Between 100 a.d. and 600 a.d. epidemic diseases began to affect
Rome and China, the two vulnerable, temparate-zone ends of this
ancient trading circle. The diseases probably came from India
and the Middle East, whose populations were more immunoresistant.
In 165 a.d., Roman troops returning from Mesopotamia introduced
what was probably smallpox or measles to the Mediterranean. This
epidemic killed 25-33% of the population in affected areas and
initiated a process of decline in Mediterranean culture that
lasted over 500 years. In 251 another plague hit Rome and lasted
until 266: 5,000 people died a day
in Rome alone at the height of the epidemic. So many died that
Roman emperors were forced to conclude deals with barbarian leaders:
military service in return for land and settlement.
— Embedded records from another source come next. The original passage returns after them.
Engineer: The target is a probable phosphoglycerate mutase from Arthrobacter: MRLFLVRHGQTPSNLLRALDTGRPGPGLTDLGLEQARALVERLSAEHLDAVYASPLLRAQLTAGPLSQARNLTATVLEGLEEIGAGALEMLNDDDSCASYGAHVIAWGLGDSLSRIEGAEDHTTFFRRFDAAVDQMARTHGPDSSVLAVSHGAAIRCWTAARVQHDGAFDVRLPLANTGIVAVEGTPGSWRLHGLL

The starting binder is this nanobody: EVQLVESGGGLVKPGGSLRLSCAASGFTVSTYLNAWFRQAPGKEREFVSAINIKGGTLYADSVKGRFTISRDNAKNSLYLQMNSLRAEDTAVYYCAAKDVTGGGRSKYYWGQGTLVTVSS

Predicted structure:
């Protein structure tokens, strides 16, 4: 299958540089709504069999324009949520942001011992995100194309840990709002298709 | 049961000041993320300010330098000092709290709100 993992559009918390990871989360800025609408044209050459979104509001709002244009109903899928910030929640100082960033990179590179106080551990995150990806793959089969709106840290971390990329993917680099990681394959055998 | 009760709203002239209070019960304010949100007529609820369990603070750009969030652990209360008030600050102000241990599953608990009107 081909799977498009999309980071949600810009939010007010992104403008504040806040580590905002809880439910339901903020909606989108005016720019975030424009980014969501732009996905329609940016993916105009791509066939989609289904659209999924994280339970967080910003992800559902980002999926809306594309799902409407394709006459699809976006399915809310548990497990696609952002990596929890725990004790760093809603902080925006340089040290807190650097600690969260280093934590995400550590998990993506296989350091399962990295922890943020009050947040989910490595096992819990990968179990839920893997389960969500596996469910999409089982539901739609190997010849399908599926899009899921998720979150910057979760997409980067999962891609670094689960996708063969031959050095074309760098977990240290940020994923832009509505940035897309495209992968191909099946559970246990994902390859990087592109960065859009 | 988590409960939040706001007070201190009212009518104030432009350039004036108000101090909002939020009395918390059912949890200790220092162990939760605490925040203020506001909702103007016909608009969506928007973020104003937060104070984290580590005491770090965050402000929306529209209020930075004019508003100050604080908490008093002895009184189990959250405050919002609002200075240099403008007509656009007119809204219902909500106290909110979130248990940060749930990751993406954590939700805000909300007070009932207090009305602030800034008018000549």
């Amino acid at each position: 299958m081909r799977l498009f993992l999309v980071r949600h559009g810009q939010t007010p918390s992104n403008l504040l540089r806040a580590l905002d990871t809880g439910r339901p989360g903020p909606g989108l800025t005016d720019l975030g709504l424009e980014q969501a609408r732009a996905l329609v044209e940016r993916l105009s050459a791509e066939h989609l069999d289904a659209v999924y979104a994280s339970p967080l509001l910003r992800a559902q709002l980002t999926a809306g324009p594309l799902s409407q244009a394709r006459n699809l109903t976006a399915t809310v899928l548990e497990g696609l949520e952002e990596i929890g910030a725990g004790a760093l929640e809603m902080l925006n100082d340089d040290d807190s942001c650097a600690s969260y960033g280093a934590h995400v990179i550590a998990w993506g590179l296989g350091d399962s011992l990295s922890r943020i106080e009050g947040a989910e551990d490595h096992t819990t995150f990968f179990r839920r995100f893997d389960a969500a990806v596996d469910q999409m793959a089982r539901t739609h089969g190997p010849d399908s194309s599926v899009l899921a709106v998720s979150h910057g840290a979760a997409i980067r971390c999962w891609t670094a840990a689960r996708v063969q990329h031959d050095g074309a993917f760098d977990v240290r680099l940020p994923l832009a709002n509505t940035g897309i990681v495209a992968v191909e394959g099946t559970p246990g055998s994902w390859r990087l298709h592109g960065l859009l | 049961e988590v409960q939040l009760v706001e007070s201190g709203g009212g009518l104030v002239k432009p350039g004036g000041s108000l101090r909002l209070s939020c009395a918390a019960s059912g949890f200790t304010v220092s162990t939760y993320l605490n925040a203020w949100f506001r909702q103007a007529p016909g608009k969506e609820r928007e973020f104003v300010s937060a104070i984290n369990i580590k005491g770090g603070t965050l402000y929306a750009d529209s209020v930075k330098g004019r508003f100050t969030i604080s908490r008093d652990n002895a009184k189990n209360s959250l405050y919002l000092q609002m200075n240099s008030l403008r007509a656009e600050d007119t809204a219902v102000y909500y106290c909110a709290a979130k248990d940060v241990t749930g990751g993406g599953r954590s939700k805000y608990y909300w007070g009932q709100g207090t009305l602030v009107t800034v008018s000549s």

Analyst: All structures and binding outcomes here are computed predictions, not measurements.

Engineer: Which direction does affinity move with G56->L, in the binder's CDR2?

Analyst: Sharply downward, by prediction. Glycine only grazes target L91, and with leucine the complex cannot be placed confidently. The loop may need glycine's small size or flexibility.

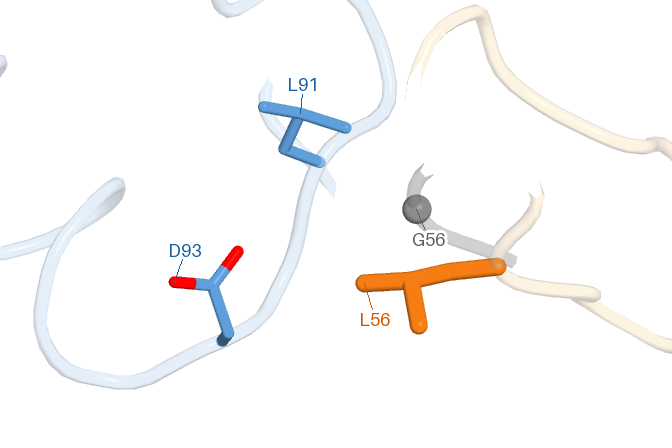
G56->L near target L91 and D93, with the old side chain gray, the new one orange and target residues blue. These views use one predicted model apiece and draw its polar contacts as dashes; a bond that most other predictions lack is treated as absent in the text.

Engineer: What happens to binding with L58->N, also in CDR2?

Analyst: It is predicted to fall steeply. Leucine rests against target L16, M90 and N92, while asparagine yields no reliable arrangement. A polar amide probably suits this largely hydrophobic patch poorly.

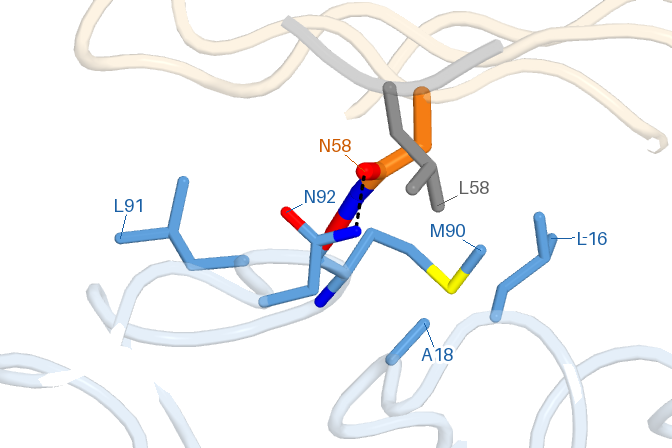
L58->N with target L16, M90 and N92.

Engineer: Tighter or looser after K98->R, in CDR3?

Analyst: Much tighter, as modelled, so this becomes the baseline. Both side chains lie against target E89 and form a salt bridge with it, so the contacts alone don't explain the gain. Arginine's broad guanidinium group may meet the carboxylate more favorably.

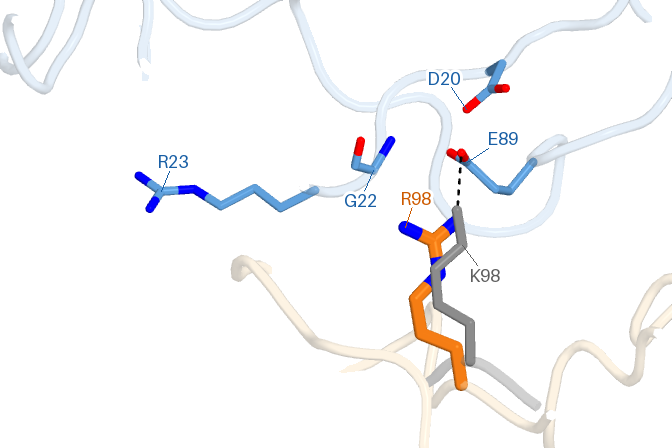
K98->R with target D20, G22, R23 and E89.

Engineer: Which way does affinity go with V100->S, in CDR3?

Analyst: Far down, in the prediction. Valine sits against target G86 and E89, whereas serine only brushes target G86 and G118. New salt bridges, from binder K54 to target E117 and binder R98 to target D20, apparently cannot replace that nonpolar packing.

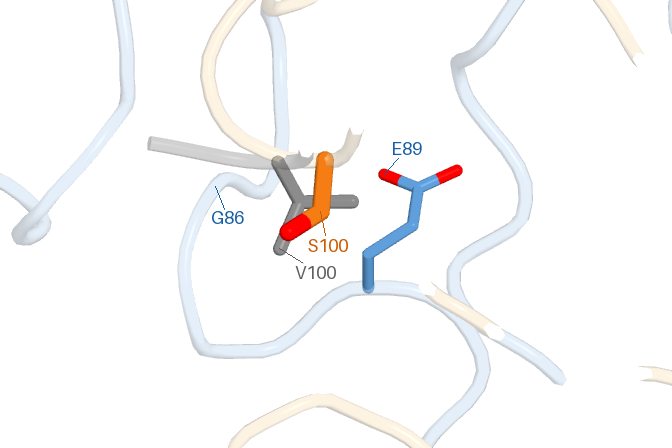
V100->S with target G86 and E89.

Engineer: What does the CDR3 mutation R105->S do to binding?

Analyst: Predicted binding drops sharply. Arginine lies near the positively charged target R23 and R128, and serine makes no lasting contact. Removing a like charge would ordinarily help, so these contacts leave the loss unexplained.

During the
reign of Diocletian ( 285-305 ) cultivators were forbidden by
law to leave the land, thus creating the institution of sefdom.
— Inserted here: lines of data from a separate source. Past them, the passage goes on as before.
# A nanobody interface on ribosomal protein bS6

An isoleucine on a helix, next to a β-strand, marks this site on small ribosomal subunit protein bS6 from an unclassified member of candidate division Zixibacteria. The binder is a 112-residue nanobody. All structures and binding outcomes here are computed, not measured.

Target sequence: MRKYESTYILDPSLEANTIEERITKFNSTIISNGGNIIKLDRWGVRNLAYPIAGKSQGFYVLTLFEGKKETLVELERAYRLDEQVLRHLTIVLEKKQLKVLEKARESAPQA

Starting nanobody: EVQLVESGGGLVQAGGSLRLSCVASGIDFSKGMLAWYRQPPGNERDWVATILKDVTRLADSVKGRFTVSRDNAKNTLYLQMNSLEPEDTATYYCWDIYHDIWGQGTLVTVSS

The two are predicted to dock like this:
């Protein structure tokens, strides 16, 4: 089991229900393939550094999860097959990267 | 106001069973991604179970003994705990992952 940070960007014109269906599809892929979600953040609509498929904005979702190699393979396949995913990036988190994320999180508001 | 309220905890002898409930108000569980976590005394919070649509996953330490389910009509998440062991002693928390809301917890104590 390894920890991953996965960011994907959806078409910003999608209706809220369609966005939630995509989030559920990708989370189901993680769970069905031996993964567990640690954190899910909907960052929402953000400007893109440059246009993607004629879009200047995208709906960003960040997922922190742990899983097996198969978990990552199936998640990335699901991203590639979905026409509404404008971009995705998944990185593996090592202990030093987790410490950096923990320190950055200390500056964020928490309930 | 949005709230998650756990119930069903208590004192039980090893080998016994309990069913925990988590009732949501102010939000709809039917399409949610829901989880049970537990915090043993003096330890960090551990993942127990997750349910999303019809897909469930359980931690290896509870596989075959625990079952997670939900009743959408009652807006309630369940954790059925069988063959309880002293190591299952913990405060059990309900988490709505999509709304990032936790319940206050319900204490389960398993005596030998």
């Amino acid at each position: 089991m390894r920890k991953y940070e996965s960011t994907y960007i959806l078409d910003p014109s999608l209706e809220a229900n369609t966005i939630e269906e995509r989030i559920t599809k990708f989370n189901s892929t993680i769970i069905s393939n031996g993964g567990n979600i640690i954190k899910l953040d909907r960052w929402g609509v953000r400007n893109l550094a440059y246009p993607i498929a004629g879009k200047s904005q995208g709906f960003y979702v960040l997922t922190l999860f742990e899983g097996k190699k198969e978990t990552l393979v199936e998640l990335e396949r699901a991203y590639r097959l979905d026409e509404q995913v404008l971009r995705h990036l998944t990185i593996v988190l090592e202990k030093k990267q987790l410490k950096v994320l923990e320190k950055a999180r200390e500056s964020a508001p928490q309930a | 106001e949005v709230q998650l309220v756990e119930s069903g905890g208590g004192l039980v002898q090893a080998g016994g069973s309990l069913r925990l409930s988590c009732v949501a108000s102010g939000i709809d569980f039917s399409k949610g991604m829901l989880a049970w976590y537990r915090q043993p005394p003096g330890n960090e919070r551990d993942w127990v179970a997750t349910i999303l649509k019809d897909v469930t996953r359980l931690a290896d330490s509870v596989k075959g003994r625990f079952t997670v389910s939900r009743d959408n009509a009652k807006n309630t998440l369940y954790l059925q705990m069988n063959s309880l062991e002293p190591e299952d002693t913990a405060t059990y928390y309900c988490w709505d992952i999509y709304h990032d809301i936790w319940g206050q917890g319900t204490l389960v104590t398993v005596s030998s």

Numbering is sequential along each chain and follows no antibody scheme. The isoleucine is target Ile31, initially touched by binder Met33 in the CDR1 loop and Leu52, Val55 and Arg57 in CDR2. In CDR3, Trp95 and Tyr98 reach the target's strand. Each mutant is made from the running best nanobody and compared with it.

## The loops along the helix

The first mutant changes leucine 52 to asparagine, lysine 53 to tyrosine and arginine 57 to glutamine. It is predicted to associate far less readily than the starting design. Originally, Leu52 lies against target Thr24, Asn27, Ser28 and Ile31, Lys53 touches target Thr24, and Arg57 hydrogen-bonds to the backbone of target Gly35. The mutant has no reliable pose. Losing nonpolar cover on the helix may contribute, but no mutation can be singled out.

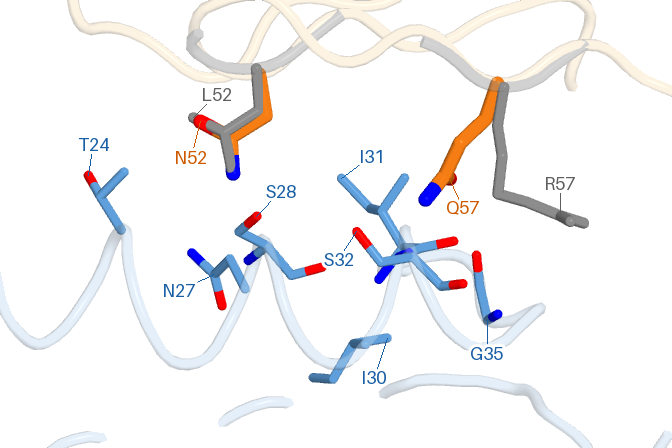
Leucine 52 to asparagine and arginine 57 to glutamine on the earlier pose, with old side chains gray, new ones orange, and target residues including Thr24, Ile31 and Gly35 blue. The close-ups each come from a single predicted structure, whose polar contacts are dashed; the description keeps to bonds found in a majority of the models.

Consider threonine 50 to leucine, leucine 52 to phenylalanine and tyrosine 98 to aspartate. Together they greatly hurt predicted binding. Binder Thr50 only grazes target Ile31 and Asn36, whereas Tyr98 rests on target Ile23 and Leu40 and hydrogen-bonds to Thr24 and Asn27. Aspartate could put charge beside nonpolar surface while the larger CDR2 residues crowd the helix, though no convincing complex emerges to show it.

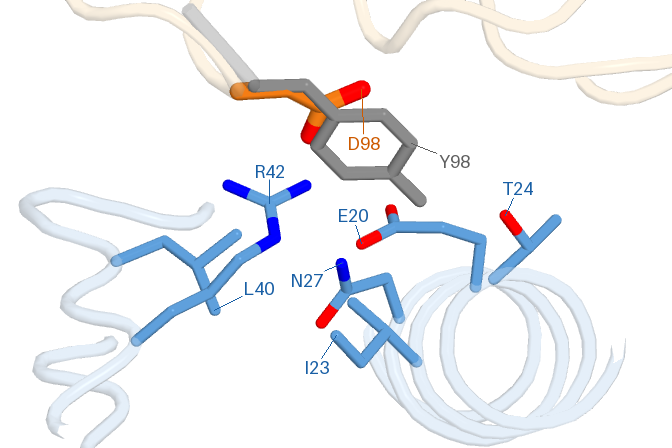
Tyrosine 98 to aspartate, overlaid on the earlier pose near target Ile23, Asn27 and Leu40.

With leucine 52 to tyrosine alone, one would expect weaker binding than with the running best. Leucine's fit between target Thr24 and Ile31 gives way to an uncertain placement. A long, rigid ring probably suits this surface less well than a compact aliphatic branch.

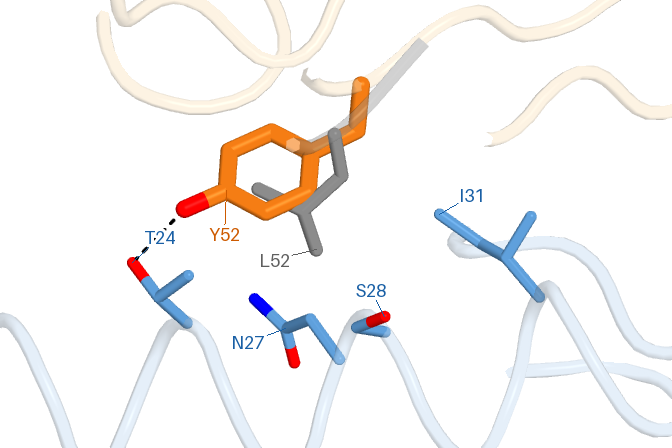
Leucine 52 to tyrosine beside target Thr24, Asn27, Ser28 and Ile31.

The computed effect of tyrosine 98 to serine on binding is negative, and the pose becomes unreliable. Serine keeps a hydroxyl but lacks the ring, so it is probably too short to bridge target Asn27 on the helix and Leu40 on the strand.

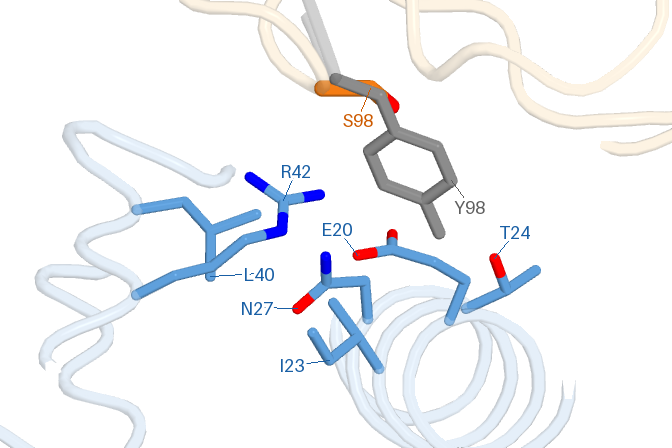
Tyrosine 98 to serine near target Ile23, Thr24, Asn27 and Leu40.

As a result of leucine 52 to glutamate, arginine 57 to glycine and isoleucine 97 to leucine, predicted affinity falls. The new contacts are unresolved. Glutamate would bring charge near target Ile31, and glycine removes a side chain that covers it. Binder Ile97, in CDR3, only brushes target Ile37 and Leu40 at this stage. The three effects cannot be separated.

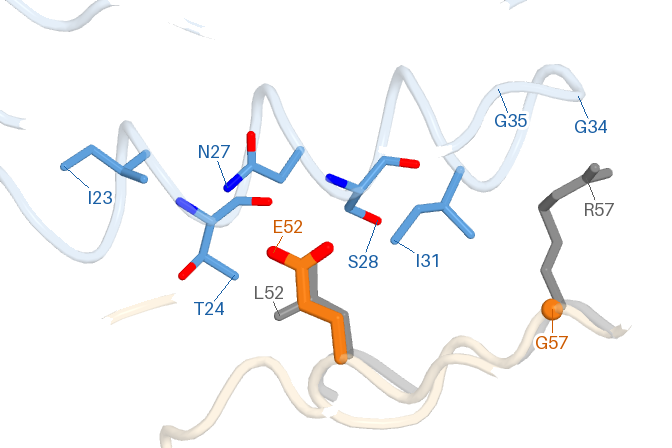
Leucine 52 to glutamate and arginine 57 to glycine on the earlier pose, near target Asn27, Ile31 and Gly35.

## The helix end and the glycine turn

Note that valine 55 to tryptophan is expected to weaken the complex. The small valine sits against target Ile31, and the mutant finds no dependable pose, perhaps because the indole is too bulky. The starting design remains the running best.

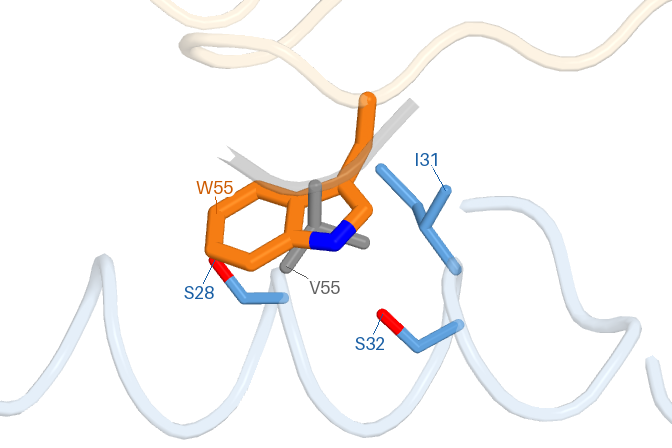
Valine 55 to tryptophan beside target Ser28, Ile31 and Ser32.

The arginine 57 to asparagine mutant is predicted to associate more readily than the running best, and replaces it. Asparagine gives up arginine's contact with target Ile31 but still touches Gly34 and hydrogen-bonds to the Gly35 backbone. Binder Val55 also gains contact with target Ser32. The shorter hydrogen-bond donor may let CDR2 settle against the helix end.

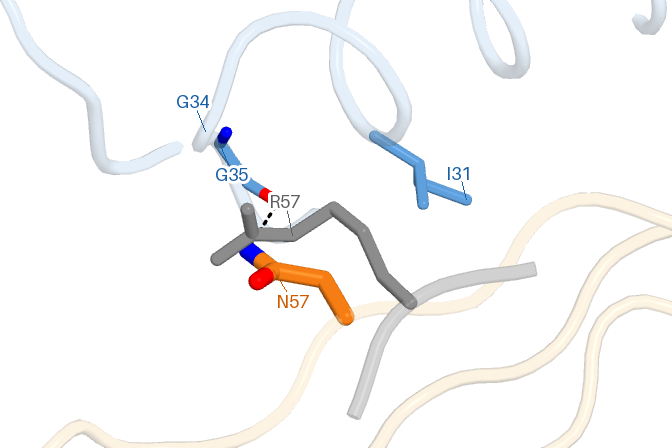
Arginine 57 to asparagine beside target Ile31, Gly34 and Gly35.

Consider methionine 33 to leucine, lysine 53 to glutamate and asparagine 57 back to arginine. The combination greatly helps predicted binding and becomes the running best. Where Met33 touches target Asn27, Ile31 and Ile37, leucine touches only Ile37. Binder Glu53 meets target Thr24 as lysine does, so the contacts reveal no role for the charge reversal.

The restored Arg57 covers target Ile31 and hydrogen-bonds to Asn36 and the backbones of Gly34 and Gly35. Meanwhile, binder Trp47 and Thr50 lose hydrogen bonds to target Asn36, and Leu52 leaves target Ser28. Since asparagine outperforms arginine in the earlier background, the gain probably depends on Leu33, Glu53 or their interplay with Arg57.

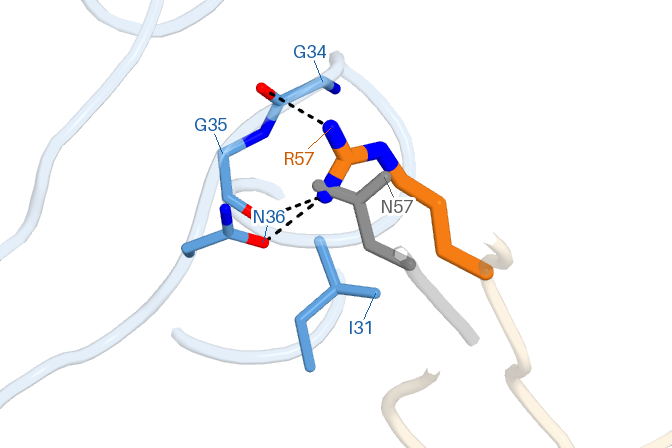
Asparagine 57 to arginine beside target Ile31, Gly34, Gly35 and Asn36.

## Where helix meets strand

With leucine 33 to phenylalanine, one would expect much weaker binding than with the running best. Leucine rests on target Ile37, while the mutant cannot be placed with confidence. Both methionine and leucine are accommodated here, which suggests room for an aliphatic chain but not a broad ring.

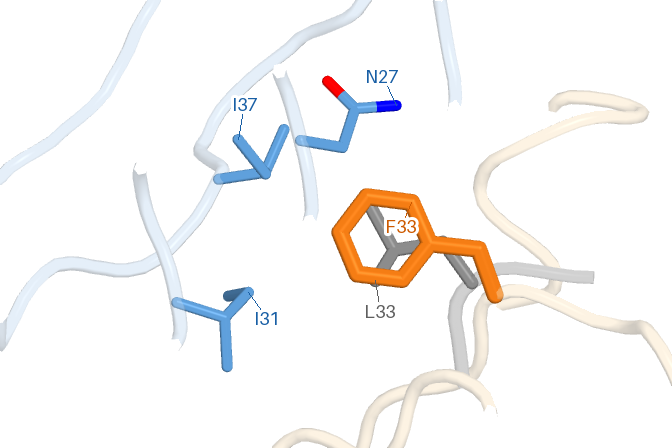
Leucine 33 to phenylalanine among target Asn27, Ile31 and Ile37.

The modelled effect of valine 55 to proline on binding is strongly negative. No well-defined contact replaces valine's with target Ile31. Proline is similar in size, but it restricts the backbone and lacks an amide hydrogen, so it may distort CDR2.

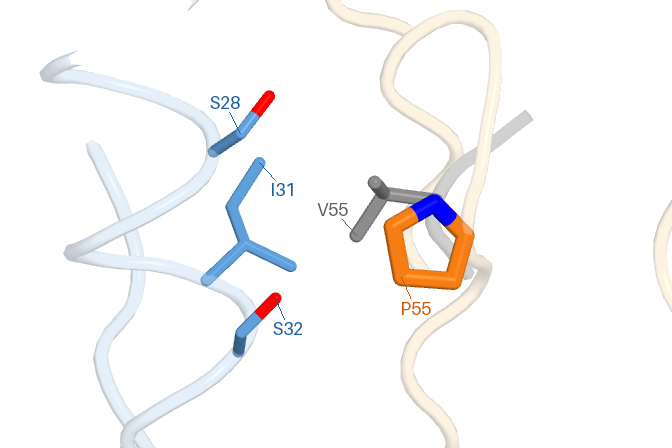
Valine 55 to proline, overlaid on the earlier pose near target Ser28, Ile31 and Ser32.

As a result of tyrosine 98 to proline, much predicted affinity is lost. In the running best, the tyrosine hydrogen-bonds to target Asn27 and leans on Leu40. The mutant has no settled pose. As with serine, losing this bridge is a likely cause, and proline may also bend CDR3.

( An idea that would find favor with the Spanish when the same
thing happened among the Indians more than a thousand years later.
) To keep the empire alive certain occupations became obligatory
and hereditary. Tax revenues diminished as formerly wealthy Mediterranean
cities and cultures collapsed, and unpaid border troops mutinied
and turned on the local civil populations, further eroding the
peace, stability, and the economy of the Roman empire. Local
warlords became powerful enough to cease tax payments and tribute
to Rome. Local languages began to replace Latin, which retreated
to the priesthood and officialdom, as in the case of Sumer. The
loss of Latin increased illiteracy.
The empire remained alive only in the more populous east,
as the west yielded to barbarian invasions, civil disorders,
the decay of the cities, the deaths of the farmers, famines,
increased illiteracy, and the migrations of survivors who then
spread more disease among unexposed populations.
Christianity moved rapidly into the cultural vacuum:
its healing traditions and promise of a better life to come made
it doubly attractive to the survivors.